Another tough tour without enough preparation time

Lack of time to acclimatise has been largely responsible for India’s poor away record

Updated - December 19, 2017 10:08 pm IST

Published - December 19, 2017 02:49 pm IST

Indian captain Virat Kohli

Indian captain Virat Kohli

In 1991, South Africa made their first tour following their return to international cricket. The final one-dayer was played in Delhi, a day-night affair which the visitors won in the 47th over. The Indian team then left for Australia, and two days after that ODI , they were playing a warm-up match in Lilac Hill, Perth.

The following day they played a Western Australia XI and were all out for 64. They lost their first three-day game to New South Wales by an innings.

Five days were not enough. They lost the Test series 4-0, and the authorities decided that this wouldn’t happen again. Yet the sequence of hurried departure, lack of preparation time and ultimate defeat has been repeated often. It happened in England in 2011, and Australia the same season where India lost every single Test.

And now it’s set to happen again. If India win in South Africa — they go straight into a Test match without a single warm-up game — it will be despite the schedule which sees them leave soon after the Sri Lanka series and arrive just three days before the first Test in Capetown.

We were told in school that those who refuse to learn from history are condemned to repeat it. Clearly the BCCI officials went to a different school.

Kohli’s lament

“As usual we are cramped for time,” said the Indian skipper Virat Kohli, speaking during the pointless home series against Sri Lanka. We need to look at this in the future, he said. “We don’t look at how many days we have got to prepare before we go to a particular place to play.”

And then he seemed to slip in a pre-tour excuse. “Everyone starts judging players when results come after Test matches. It should be a fair game, where we get to prepare the way we want to and then we are entitled to be criticised.”

So, either don’t criticise this team if it does badly, or acknowledge how well it has done despite the handicap of late arrival. No Indian captain should be forced into such an embarrassing situation, or contemplate the rug being pulled from under his feet even before the team has left India’s shores.

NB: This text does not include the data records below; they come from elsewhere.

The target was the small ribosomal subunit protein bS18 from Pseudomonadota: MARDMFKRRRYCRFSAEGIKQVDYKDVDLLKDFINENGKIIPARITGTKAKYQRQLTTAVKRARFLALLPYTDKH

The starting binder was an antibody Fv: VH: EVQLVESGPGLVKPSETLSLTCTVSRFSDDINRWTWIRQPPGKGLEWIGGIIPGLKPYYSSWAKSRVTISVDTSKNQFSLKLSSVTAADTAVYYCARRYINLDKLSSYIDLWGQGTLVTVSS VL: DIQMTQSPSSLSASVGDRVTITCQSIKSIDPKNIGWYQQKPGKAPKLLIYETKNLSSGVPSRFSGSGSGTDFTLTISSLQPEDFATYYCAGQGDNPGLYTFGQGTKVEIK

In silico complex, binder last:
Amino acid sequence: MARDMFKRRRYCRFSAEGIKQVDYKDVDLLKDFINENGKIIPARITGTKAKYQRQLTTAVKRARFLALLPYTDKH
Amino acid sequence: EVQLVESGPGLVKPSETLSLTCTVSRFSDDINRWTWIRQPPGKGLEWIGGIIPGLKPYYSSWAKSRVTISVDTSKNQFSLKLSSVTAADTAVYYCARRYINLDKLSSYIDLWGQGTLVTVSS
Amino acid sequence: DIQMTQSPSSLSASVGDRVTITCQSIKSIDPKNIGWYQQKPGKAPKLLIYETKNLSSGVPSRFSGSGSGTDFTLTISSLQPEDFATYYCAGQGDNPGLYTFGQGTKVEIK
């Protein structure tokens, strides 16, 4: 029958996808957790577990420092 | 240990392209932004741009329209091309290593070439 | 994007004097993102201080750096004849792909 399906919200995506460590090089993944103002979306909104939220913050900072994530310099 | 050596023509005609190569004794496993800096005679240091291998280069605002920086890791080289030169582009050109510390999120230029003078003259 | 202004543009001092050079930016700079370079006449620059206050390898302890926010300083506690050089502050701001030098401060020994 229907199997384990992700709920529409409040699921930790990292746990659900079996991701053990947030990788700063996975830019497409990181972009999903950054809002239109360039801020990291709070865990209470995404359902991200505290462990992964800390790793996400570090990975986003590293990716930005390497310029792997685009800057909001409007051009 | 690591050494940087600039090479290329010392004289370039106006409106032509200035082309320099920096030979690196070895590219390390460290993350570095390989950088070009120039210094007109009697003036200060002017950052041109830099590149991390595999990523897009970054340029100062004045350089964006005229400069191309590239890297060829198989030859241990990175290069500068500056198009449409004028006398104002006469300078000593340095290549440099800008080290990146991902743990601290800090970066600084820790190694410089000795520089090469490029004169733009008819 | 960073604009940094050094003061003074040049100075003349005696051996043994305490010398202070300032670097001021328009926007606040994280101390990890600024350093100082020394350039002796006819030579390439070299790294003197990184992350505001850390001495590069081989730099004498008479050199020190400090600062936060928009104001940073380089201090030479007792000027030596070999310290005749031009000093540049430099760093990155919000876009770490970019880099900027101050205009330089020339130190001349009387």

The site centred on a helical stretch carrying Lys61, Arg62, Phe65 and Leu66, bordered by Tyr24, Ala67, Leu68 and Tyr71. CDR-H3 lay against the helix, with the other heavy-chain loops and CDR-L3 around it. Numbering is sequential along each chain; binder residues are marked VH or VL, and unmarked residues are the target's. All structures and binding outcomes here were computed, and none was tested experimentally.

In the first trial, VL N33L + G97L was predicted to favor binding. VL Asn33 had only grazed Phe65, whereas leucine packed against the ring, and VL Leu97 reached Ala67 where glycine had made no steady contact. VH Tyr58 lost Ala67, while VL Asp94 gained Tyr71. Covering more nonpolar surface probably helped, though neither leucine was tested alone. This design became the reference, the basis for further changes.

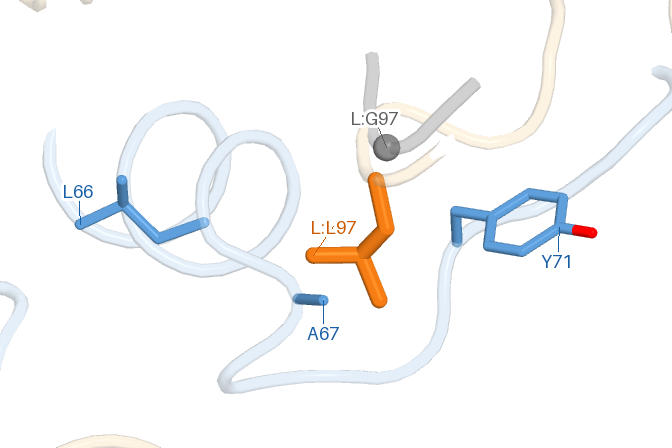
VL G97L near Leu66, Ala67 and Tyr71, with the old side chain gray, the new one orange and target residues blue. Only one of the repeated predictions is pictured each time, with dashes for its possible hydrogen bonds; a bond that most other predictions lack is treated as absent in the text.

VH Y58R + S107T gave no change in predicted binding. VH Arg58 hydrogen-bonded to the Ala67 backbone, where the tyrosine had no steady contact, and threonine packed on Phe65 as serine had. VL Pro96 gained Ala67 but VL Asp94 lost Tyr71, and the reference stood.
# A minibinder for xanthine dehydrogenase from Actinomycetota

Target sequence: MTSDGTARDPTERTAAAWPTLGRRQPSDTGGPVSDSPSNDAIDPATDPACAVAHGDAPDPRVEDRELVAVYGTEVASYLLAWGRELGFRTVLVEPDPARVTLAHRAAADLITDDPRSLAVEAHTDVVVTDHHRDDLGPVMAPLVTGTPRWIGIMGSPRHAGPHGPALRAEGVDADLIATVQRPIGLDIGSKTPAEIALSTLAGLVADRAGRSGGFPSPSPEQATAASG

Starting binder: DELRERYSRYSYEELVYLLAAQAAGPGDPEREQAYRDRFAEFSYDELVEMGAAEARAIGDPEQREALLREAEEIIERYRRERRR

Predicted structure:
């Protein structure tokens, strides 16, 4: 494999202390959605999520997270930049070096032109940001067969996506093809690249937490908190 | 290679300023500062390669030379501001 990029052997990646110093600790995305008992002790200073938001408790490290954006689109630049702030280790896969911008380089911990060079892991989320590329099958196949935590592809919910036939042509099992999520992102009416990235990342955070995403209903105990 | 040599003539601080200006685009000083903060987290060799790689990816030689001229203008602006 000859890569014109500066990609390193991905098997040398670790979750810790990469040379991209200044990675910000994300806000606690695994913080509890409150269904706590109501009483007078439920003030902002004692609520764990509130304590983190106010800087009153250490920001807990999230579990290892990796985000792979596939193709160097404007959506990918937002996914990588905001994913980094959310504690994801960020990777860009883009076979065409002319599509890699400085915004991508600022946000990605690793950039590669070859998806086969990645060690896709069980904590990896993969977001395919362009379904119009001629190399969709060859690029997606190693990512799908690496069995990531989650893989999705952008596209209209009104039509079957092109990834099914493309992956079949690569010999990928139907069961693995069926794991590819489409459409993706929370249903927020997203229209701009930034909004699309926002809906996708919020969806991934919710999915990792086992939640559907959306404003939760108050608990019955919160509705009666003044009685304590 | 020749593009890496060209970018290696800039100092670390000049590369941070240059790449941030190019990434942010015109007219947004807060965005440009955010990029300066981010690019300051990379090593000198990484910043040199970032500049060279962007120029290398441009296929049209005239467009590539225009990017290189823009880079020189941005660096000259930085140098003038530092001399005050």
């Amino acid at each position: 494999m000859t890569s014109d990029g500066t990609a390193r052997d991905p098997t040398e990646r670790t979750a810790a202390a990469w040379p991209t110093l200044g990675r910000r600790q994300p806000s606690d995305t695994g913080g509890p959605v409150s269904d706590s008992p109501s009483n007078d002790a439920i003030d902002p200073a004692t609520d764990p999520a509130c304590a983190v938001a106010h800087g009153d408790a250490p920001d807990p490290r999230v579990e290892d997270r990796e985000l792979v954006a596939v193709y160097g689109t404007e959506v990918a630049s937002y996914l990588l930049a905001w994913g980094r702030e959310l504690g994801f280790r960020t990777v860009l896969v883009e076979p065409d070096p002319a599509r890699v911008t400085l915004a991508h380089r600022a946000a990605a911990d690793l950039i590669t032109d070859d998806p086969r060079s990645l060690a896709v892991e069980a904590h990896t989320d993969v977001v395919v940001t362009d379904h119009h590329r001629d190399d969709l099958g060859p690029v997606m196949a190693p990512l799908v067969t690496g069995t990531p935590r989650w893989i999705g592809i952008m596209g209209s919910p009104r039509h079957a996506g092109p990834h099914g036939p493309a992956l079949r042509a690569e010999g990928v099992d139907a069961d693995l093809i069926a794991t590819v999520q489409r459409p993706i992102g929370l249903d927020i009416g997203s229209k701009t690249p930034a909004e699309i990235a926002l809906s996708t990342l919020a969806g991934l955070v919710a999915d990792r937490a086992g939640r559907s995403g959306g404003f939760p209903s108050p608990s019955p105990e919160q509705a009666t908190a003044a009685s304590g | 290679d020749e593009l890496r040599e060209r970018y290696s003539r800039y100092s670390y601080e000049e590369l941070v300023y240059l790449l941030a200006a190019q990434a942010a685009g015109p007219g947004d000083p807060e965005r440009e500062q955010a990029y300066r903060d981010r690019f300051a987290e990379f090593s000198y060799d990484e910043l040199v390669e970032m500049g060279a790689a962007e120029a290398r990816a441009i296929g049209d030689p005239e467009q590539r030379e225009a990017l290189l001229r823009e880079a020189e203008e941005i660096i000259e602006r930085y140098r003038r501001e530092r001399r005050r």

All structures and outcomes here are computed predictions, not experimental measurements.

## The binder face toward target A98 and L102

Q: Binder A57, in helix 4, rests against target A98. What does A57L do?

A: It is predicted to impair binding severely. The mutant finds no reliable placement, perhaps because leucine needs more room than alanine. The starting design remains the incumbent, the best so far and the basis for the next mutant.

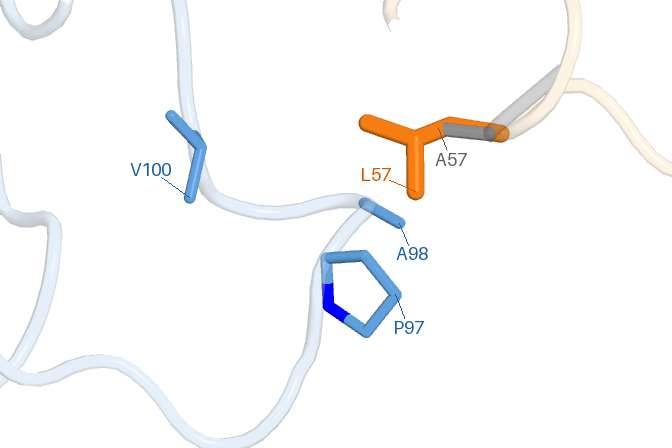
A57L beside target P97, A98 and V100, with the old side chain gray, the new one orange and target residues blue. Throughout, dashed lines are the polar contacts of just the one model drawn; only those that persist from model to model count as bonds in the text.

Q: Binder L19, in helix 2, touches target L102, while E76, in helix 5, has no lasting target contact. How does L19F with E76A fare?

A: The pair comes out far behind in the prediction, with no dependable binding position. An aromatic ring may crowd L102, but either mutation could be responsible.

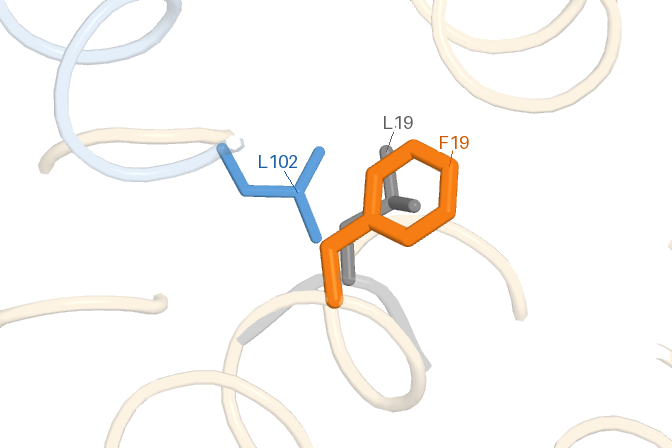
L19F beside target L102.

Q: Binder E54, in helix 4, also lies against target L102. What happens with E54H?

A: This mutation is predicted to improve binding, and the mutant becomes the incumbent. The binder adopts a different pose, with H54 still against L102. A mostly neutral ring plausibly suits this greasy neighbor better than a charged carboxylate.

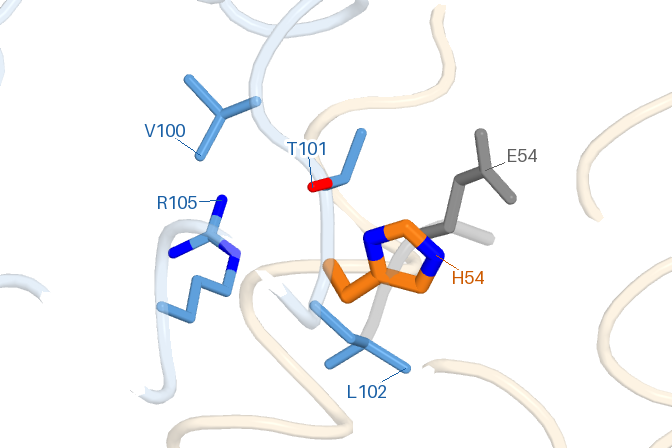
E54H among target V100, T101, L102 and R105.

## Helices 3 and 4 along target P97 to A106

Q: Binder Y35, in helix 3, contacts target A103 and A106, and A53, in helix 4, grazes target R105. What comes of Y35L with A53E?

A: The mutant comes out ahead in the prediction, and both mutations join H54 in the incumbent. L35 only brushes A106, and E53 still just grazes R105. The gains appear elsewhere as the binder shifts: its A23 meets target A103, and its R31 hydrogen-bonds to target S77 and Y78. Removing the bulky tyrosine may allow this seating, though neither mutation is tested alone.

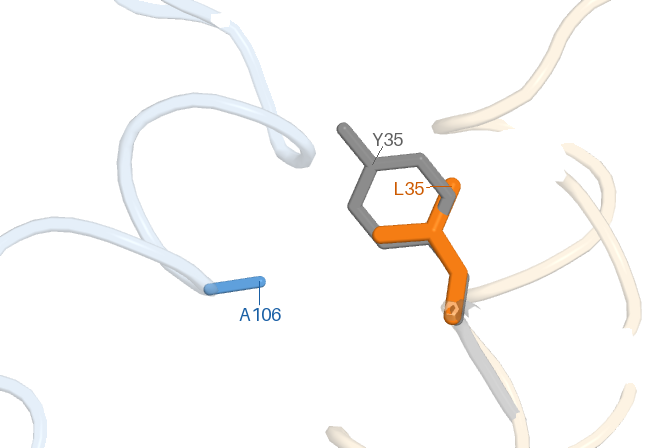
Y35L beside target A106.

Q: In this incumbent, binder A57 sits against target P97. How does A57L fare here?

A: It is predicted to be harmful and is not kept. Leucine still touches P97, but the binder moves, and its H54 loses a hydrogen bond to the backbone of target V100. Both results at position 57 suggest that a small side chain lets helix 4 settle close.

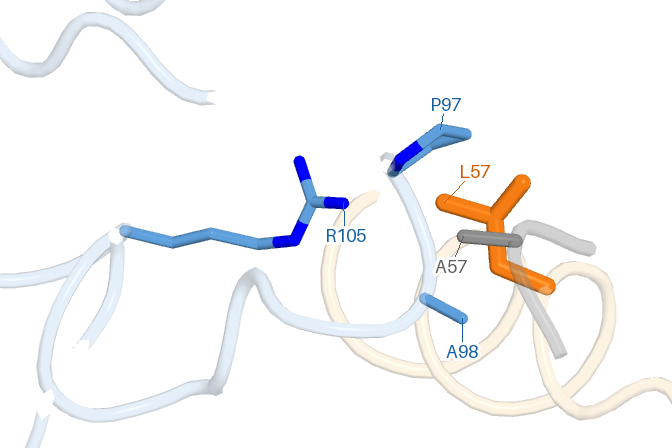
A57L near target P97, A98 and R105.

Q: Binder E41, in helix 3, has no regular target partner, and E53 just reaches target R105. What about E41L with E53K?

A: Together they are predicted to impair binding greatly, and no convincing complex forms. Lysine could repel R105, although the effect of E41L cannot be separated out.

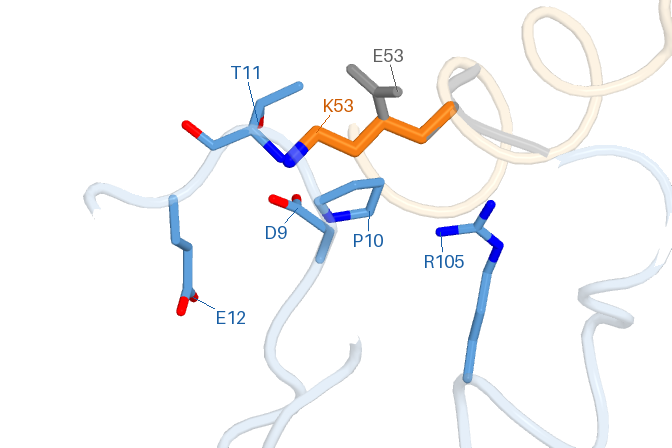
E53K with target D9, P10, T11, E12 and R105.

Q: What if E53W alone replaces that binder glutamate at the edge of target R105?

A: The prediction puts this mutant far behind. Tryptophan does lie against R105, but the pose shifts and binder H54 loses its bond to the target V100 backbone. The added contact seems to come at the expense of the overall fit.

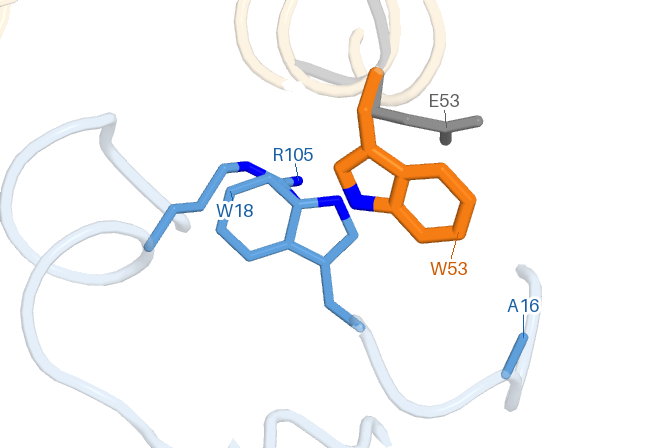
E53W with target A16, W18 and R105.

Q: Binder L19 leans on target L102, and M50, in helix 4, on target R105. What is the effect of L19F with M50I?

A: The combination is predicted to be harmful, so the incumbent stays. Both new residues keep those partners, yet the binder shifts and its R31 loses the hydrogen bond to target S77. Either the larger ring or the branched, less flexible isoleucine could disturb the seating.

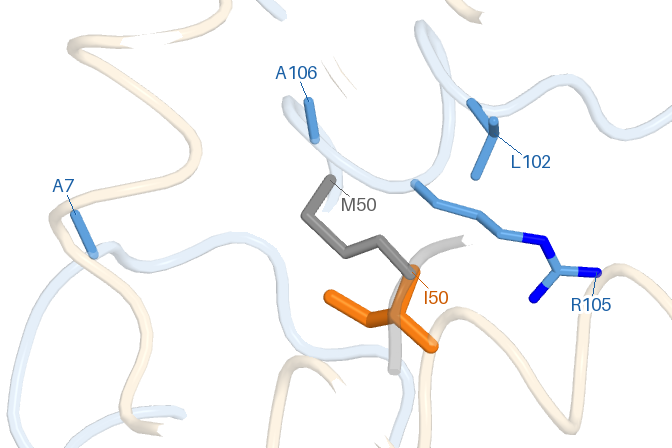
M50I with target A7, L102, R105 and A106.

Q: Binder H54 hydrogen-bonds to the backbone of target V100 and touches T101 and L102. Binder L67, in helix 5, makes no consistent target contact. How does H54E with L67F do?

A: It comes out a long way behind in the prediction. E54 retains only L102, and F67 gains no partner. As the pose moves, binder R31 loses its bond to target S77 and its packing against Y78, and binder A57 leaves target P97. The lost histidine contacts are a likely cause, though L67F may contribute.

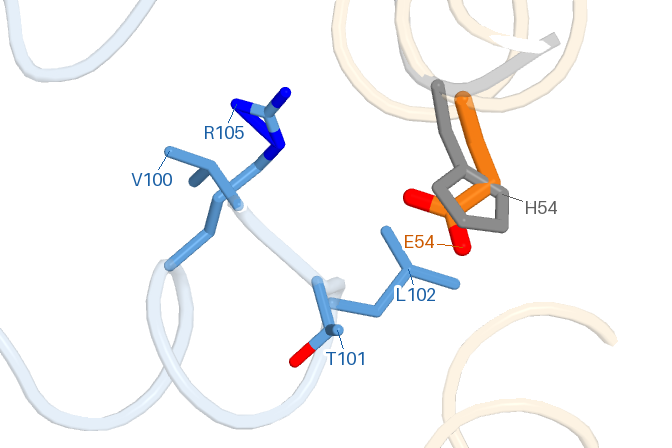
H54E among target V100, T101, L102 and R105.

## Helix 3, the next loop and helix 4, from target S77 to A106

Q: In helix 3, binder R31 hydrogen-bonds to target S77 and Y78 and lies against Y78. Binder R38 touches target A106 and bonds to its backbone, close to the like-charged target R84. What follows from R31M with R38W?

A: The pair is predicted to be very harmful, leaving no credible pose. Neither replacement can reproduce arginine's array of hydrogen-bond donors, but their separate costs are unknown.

It is not a uniquely Indian problem, however. Modern cricket does not pay much attention to acclimatisation. There are too many matches, too many formats, and too few opportunities for that. Players are expected to be in such fine fettle that they can go to bed in Mumbai, wake up in Cape Town and get ready for the toss after breakfast. But they are not machines or comic-book superheroes.

Effect of television

It might be the ‘Superman’ effect of television — which is where heroes are seen in action most often. No one expects Kohli to catch bullets in his teeth or clear a building in a single leap, but cricketers tend to merge in the imagination with the superheroes.

Television injects players with an ‘otherness’ that distances them from reality in viewers’ minds. It is easy to forget that they are human, and, as Kohli himself pointed out echoing Shylock unknowingly, they bleed when they are cut.

Those who play all three formats are triply handicapped. They have to acclimatise not only to the conditions but to the different approaches the formats demand.

Acclimatisation seems to be a bad word in today’s cricket administration. In 1971, India had eight first class matches before their first Test in England, ahead of their first series win there. In 2014 that had been reduced to two.

Test matches are played back to back, which means that recovery from either injury or poor form is virtually impossible. Hence the vital importance of the first Test in a series, which India have tended to lose when playing away.

By the time the team finds its feet, the series is over; certainly these days when the five-match series is going the way of the black rhino and other animals facing extinction.

Lack of time to acclimatise is seldom the only reason for a team’s defeat, but it is a contributory factor, and in India’s case, has been largely responsible for its poor away record even in the Tendulkar Era which ended with no series wins in either Australia or South Africa.

Last month, England arrived in Australia three weeks ahead of the first Ashes Test, and still lost the first three Tests. Acclimatisation-deniers will see that as proof that familiarisation is no guarantee of success while the opposite camp will take that as further evidence of the greater need for it.

Before his first tour of England, Bishan Bedi was advised by Frank Worrell never to “sit on the grass”, a practice common at Indian grounds. Today’s players don’t need such advice. They are widely travelled, familiar with the opposition and know how to look after themselves. Yet a few more days getting acclimatised to the weather, the pitches and crowds would have been a great help.